VERONICA RYAN presents cast forms in clay and bronze; sewn and tea-stained fabrics; and bright neon crocheted fishing line pouches filled with a variety of seeds, fruit stones and skins to reference displacement, fragmentation and alienation. Rather than having fixed meanings, Ryan’s work is typically open to a wide variety of readings, as implied by titles such as Multiple Conversations 2019–21 or Along a Spectrum 2021. Made during a residency at Spike Island, the forms she creates take recognisable elements and materials – such as fruit, takeaway food containers, feathers, or paper – and reconfigure them, exploring ecology, history and dislocation, as well as the psychological impact of the pandemic.

SIN WAI KIN

SIN WAI KIN

SIN WAI KIN brings fantasy to life through storytelling in performance, moving images, and ephemera. Their work realises fictional narratives to describe lived realities of desire, identification, and consciousness. For the Turner Prize, Sin presents three films, including A Dream of Wholeness in Parts 2021, in which traditional Chinese philosophy and dramaturgy intersect with contemporary drag, music and poetry; In It’s Always You 2021, the artist adopts the roles of four boyband members, striving to take on the multiplicity of identities that transcend constructed binaries, while Today’s Top Stories, sees Sin playing the character of The Storyteller, posing as a news anchor who recites philosophical propositions on existence, consciousness, naming and identity.
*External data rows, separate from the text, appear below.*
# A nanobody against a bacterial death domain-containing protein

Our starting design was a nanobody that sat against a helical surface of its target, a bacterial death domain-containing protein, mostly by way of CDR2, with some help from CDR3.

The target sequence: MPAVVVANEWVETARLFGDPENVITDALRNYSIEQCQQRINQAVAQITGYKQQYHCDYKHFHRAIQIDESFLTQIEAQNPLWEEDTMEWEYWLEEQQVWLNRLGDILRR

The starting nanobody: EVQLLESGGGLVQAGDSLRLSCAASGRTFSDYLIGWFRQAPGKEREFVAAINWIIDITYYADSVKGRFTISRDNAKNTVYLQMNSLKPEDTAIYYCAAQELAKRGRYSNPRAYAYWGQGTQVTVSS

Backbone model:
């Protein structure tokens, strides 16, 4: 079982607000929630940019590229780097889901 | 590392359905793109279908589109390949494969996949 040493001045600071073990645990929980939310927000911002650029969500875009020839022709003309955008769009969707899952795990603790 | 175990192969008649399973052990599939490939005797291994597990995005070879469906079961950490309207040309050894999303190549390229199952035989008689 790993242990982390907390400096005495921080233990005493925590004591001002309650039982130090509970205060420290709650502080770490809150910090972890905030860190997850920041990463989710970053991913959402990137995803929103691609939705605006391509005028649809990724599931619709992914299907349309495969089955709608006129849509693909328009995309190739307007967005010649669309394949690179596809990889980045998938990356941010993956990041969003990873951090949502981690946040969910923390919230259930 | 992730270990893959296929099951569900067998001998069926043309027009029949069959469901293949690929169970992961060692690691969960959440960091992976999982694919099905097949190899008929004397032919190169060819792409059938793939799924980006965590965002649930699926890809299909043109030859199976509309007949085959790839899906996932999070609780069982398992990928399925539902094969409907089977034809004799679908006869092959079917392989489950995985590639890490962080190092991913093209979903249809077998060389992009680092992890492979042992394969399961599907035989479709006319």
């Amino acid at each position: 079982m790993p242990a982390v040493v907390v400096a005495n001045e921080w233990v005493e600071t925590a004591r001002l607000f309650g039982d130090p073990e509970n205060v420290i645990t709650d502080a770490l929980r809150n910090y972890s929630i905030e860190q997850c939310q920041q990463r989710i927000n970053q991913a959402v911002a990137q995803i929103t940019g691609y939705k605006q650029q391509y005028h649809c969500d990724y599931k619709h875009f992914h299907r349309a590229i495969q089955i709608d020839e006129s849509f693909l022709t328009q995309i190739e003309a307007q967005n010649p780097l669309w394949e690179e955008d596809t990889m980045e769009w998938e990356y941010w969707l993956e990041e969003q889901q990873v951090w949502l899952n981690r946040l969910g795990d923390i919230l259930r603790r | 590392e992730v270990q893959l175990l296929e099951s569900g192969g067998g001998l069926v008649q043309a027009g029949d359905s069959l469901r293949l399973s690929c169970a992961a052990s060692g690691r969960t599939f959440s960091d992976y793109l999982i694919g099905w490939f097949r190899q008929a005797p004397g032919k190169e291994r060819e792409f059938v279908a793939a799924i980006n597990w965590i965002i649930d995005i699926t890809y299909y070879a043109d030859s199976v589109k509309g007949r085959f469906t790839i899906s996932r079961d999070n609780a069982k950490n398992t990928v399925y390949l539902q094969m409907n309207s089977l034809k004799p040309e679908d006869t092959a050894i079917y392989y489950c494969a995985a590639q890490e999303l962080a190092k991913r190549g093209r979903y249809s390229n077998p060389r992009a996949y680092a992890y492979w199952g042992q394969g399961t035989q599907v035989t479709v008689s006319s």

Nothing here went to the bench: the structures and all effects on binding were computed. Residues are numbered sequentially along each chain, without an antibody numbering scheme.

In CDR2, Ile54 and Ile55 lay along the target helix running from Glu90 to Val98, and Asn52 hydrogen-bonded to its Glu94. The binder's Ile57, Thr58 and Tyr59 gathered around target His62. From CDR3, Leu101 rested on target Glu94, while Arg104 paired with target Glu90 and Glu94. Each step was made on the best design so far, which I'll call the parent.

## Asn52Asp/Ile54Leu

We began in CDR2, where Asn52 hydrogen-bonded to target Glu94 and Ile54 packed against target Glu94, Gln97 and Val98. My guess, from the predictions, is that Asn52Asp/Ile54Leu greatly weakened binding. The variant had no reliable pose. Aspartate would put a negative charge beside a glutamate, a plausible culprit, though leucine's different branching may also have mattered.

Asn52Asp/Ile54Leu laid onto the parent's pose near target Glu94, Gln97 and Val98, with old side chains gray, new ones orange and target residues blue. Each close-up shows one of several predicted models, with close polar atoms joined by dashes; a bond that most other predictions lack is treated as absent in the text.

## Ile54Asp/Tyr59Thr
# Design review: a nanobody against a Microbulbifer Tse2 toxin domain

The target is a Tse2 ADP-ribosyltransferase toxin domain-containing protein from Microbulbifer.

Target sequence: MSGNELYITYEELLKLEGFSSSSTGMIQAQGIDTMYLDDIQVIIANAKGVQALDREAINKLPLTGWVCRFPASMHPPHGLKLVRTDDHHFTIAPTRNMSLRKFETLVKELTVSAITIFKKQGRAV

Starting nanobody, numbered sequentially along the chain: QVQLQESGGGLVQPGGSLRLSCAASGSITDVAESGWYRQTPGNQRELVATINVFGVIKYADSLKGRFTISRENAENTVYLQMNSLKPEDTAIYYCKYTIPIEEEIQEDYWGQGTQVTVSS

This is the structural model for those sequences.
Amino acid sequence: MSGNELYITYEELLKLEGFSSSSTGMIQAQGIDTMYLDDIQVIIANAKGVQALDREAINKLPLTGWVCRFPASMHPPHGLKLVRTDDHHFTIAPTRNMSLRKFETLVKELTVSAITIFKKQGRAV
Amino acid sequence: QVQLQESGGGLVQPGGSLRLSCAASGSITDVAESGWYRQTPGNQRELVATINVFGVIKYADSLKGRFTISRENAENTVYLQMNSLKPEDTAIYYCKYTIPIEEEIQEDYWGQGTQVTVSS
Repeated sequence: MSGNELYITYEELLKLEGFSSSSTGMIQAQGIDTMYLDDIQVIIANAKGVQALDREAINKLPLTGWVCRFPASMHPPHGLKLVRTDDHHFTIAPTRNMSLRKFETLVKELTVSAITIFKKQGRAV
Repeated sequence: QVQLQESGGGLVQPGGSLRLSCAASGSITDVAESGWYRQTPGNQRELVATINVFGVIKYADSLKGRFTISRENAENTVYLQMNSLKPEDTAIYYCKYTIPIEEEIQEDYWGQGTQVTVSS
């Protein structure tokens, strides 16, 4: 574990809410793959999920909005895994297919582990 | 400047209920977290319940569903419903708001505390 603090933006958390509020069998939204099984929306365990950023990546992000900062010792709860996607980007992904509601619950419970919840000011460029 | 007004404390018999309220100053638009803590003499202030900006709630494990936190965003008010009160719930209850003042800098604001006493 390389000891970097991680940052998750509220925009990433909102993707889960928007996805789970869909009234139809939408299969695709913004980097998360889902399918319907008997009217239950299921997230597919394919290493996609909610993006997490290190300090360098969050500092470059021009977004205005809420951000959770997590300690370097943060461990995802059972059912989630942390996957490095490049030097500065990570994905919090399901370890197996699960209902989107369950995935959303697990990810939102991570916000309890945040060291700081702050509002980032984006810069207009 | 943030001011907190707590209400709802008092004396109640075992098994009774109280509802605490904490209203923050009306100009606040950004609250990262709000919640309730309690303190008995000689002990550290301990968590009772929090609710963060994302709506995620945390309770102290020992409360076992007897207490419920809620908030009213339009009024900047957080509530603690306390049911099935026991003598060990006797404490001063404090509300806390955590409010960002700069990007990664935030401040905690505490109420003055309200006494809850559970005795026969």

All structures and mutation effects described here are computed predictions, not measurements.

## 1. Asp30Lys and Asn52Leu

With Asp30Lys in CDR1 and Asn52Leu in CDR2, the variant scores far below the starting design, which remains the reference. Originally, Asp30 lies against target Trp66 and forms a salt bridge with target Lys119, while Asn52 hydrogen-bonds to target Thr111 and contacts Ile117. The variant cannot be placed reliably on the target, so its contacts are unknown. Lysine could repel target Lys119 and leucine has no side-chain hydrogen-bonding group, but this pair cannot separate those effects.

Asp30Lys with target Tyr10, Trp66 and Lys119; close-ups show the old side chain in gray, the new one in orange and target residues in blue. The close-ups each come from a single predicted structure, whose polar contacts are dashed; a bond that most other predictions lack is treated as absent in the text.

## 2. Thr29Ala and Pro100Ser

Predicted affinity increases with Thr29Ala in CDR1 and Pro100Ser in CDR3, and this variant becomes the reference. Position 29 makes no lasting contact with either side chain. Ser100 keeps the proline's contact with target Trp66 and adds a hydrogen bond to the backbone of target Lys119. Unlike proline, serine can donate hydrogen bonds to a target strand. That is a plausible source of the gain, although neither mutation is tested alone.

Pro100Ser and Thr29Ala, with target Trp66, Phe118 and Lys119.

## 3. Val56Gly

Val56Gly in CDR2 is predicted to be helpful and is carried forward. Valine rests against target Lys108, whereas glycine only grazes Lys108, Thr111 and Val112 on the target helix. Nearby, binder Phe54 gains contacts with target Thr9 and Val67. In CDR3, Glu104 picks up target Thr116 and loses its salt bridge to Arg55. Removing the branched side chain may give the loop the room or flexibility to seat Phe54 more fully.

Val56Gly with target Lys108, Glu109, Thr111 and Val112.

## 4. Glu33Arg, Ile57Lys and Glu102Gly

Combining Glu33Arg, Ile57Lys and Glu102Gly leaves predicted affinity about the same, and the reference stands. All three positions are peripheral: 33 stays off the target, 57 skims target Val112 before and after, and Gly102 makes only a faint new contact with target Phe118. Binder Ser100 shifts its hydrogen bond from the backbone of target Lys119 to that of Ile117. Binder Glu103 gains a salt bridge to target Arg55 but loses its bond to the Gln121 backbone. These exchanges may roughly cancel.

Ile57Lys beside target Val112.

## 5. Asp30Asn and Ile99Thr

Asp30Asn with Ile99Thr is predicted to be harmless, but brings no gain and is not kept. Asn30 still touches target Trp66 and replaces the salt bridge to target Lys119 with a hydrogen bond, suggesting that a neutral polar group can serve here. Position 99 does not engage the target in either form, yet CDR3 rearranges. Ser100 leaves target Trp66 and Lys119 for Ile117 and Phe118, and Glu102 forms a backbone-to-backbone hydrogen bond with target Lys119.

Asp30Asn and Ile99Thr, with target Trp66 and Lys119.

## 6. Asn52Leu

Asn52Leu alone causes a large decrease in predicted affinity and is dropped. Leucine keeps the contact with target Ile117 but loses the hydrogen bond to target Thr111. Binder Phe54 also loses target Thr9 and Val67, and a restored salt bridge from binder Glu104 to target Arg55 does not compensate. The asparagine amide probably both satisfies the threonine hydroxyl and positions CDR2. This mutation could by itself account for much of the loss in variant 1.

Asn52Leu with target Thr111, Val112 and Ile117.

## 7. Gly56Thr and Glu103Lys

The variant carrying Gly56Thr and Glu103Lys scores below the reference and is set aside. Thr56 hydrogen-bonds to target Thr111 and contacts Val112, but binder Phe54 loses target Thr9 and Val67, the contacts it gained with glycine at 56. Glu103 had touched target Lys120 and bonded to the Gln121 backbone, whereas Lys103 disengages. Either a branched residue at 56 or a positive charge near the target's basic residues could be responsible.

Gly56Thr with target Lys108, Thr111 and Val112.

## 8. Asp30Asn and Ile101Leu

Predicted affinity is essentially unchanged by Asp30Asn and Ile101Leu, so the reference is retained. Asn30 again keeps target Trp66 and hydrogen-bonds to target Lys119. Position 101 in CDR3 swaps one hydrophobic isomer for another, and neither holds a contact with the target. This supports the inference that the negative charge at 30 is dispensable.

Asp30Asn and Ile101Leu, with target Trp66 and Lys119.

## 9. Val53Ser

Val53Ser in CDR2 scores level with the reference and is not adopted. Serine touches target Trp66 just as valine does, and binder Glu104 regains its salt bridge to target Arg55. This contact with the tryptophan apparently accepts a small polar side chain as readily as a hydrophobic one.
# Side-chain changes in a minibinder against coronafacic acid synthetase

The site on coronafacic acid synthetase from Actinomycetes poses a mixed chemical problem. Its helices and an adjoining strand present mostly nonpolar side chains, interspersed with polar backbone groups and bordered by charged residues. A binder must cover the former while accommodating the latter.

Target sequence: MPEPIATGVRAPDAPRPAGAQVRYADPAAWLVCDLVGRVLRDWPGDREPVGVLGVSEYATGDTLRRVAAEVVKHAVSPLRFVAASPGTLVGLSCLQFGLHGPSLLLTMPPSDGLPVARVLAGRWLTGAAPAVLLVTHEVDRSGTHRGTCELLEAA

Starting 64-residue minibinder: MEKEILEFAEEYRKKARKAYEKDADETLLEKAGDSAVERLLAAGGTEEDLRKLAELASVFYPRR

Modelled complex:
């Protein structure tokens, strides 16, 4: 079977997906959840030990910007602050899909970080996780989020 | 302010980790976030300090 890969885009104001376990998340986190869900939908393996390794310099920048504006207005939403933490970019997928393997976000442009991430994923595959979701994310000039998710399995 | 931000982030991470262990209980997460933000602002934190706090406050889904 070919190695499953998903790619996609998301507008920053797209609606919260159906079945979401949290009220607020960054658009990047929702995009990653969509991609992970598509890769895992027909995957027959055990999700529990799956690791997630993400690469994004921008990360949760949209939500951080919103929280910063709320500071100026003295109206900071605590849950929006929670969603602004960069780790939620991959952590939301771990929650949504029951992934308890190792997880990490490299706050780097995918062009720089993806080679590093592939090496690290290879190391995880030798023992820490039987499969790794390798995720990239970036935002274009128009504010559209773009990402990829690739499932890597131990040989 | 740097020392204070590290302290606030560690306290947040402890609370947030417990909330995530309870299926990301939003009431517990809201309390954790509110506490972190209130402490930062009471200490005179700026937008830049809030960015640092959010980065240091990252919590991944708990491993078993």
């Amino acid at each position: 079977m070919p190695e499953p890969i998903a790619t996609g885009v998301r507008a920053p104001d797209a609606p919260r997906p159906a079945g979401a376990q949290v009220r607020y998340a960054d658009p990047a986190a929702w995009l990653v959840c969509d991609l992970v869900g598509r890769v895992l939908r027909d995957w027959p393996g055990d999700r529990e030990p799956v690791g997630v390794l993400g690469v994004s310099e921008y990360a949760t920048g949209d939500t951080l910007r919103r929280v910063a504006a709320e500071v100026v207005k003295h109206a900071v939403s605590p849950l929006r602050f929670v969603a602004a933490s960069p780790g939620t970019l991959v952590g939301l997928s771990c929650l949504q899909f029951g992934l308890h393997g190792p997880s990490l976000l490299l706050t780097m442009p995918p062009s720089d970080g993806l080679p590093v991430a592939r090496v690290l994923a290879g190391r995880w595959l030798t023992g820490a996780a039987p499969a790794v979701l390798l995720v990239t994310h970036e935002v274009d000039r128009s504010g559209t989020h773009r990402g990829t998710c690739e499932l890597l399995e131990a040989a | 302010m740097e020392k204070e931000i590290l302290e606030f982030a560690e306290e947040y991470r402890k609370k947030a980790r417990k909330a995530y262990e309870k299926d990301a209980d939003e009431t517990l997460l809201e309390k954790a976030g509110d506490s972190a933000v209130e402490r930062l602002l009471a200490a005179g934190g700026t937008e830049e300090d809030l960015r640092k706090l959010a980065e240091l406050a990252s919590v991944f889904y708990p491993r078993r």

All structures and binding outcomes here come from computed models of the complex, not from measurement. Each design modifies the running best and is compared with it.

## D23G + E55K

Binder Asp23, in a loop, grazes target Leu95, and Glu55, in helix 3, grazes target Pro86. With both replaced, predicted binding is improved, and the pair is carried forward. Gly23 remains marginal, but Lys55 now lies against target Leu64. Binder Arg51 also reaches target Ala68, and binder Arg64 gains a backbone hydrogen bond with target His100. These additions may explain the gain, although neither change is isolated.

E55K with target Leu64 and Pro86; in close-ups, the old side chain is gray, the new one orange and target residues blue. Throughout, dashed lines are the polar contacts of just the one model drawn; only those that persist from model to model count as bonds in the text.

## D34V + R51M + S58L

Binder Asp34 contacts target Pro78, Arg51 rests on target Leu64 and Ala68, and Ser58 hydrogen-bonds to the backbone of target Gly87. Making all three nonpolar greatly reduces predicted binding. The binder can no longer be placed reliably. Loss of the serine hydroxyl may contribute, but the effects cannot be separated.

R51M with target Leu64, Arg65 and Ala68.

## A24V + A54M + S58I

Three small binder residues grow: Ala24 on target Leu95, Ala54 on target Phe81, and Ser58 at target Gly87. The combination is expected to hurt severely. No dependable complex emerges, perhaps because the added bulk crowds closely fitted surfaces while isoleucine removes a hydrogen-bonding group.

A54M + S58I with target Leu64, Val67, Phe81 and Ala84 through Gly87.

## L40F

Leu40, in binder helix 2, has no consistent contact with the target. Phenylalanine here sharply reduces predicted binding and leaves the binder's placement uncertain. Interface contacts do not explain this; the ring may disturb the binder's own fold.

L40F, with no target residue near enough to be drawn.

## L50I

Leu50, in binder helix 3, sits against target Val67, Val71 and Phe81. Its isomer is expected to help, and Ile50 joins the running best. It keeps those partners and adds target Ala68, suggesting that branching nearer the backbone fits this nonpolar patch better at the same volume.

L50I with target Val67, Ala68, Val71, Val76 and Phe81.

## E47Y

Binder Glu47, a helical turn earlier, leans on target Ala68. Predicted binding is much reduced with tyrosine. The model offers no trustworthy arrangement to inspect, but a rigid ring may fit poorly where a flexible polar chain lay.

Alex Farquharson, Director of Tate Britain and Co-chair of the Turner Prize 2022 jury, said: “15 years since Turner Prize ventured out of London for the first time to Liverpool, it’s fantastic to see the prize back in the city. This year’s shortlisted artists have delivered a visually exciting, thought-provoking, and wide-ranging exhibition, and I encourage art lovers from across the country to come and see it for themselves.”

Helen Legg, Director of Tate Liverpool and Co-chair of the Turner Prize 2022 jury, said: “I’m excited to be unveiling work by these four outstanding artists at Tate Liverpool for this year’s Turner Prize. This is a diverse group of artists, each with a singular vision, who are all dealing with important issues facing our society today and together their work combines to create a fascinating and vibrant exhibition.”

The Turner Prize was established in 1984 and is awarded each year to a British artist for an outstanding exhibition or other presentation of their work. The Turner Prize award is £55,000, with £25,000 going to the winner and £10,000 each to the other shortlisted artists.

The members of the Turner Prize 2022 jury are Irene Aristizábal, Head of Curatorial and Public Practice, BALTIC; Christine Eyene, Research Fellow, School of Arts and Media, UCLan; Robert Leckie, Director, Spike Island; and Anthony Spira, Director, MK Gallery.

The Turner Prize 2022 is curated by Sarah James, Senior Curator, Tate Liverpool, and Matthew Watts, Assistant Curator, Tate Liverpool.

Next year the Turner Prize 2023 will be hosted by Towner Eastbourne as the centrepiece of the gallery’s centenary programme from 28 September 2023 to 14 January 2024.

The Turner Prize 2022 is supported by BNP Paribas with additional support from Taylor Wessing, Avanti West Coast, Mylands, Sennheiser, The John Browne Charitable Trust, The Uggla Family Foundation and Roisin and James Timpson OBE.